Problem details:
Count every line below containing "from"; state the number only.

Source material:
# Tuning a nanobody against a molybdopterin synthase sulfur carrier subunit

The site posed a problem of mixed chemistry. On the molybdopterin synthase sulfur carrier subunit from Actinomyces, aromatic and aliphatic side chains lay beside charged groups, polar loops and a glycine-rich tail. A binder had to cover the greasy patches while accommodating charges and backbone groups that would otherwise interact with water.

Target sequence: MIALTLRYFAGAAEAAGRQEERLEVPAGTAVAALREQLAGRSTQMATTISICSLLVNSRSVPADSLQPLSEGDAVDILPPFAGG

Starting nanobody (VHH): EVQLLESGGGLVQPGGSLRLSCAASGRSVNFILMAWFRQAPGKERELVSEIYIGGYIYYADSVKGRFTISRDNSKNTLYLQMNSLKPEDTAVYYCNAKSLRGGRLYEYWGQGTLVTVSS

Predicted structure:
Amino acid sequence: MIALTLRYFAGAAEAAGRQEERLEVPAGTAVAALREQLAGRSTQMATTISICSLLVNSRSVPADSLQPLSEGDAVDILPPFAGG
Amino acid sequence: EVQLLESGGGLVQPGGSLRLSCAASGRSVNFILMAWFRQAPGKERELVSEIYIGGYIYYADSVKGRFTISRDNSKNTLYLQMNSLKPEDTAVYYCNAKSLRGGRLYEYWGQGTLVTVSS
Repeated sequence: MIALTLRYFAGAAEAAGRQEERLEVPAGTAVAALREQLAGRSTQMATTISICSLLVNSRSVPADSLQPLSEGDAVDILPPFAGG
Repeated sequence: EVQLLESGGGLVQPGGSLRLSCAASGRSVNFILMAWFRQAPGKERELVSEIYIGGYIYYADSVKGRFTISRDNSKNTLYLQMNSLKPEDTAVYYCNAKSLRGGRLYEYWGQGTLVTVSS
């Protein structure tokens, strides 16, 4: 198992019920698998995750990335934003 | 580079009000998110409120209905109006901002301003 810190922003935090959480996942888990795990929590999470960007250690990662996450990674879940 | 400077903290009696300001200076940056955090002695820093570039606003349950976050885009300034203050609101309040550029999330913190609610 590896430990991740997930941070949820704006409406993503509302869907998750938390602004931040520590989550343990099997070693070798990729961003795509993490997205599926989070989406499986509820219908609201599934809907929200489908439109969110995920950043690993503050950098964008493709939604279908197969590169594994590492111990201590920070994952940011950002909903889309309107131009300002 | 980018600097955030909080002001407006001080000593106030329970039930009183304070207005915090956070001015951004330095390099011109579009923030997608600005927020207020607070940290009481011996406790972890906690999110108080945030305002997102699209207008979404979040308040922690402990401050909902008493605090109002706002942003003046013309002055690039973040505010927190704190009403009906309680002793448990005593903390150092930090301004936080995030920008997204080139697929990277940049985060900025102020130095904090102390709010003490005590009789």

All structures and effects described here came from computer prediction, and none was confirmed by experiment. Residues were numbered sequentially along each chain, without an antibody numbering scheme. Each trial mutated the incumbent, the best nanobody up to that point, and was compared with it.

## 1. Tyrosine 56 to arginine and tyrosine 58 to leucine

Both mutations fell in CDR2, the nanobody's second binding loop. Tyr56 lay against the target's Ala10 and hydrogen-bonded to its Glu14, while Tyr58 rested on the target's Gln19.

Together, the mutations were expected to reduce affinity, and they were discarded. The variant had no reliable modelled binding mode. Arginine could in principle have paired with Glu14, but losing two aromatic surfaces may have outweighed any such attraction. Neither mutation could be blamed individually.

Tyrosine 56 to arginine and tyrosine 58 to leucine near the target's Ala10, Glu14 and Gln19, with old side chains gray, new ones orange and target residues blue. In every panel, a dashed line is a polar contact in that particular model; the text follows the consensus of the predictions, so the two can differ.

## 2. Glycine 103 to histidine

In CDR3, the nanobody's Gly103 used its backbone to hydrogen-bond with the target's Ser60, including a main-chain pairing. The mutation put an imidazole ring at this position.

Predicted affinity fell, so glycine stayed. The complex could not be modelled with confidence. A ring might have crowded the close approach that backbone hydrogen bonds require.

Response to the exercise:
2